TASK DESCRIPTION:
If a line includes "repeat", copy it out of the entries.
==== RAW DATA
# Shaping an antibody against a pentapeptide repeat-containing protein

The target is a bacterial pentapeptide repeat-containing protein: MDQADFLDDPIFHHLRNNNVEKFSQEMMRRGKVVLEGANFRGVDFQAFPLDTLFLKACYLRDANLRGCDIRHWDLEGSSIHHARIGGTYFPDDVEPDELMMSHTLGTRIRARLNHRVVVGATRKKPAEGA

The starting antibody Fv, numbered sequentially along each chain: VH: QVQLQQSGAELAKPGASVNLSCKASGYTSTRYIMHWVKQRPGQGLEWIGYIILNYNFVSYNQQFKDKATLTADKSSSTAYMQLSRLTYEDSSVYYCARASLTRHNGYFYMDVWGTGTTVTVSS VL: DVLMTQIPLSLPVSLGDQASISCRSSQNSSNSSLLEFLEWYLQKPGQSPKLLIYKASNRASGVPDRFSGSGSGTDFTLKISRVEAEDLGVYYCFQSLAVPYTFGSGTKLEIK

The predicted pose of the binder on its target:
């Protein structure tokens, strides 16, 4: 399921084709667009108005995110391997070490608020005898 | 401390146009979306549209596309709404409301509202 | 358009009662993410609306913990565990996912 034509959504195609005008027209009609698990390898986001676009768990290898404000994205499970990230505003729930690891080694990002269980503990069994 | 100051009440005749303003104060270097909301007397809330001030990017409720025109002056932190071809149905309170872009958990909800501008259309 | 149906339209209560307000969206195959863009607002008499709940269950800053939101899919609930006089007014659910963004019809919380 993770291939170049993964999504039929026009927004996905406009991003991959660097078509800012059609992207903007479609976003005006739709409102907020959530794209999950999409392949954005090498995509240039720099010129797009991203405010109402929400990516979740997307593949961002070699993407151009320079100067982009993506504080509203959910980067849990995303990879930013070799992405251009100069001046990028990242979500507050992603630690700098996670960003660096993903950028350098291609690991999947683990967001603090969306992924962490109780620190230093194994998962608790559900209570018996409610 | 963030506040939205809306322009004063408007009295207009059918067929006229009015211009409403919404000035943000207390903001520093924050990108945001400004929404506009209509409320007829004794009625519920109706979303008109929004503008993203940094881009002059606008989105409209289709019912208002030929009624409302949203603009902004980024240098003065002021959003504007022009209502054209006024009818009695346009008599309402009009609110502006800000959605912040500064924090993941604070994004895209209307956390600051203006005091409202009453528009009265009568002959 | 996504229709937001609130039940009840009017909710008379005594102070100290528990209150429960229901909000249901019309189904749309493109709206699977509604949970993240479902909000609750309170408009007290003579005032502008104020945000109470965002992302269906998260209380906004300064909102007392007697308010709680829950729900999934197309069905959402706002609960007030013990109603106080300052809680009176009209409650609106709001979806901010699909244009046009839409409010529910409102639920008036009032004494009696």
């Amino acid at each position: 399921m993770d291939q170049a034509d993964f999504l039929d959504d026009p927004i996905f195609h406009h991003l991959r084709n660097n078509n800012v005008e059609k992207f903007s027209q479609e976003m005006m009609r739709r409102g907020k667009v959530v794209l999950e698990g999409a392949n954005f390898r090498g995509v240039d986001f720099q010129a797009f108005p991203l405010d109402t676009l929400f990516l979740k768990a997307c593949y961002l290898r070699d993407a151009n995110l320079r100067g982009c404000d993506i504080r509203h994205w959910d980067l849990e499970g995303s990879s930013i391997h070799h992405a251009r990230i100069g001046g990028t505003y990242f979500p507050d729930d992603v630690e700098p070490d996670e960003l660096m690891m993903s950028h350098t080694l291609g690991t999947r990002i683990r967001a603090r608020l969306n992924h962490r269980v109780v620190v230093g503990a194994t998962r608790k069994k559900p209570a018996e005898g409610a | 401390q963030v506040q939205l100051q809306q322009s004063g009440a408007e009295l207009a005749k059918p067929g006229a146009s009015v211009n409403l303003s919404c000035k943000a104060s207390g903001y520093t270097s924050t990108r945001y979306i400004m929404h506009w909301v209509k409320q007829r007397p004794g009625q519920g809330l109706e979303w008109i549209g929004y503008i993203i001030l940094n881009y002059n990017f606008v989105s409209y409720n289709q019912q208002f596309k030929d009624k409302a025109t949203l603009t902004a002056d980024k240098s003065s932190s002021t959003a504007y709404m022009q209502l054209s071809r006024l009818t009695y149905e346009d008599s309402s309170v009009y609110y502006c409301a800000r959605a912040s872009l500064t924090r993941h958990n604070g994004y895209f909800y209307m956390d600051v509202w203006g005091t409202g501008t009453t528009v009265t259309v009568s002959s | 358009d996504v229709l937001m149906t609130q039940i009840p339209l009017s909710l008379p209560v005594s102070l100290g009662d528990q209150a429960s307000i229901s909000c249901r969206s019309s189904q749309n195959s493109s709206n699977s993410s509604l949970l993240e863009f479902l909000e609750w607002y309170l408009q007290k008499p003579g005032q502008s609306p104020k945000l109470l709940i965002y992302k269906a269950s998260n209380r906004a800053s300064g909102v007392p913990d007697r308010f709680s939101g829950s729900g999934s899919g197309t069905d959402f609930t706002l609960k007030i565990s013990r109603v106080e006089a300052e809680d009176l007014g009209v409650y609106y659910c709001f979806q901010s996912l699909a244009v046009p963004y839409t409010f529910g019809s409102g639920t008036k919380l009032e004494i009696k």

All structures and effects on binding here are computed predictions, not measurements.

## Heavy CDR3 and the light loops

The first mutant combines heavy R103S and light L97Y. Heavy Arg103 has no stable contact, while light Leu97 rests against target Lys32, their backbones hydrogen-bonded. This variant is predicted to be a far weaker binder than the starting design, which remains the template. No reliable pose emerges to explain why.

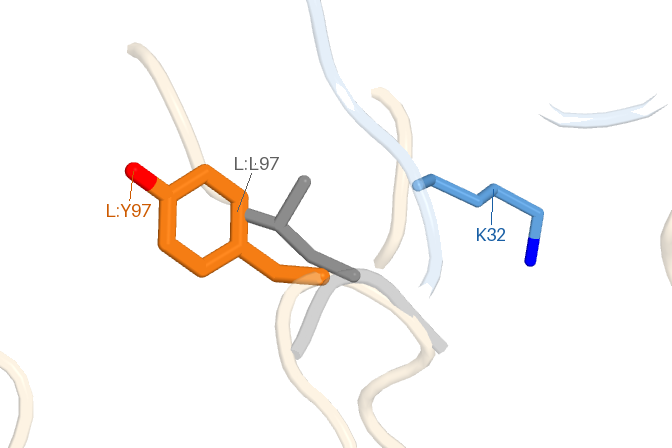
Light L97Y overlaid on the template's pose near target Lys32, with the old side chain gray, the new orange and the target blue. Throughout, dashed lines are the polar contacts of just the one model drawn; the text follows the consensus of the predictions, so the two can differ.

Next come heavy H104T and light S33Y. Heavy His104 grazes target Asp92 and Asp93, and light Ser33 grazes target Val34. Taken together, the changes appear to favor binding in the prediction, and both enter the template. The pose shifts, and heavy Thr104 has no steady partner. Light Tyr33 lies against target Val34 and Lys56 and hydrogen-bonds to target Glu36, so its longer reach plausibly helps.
========
SOLUTION TO THE PROBLEM:
# Shaping an antibody against a pentapeptide repeat-containing protein
The target is a bacterial pentapeptide repeat-containing protein: MDQADFLDDPIFHHLRNNNVEKFSQEMMRRGKVVLEGANFRGVDFQAFPLDTLFLKACYLRDANLRGCDIRHWDLEGSSIHHARIGGTYFPDDVEPDELMMSHTLGTRIRARLNHRVVVGATRKKPAEGA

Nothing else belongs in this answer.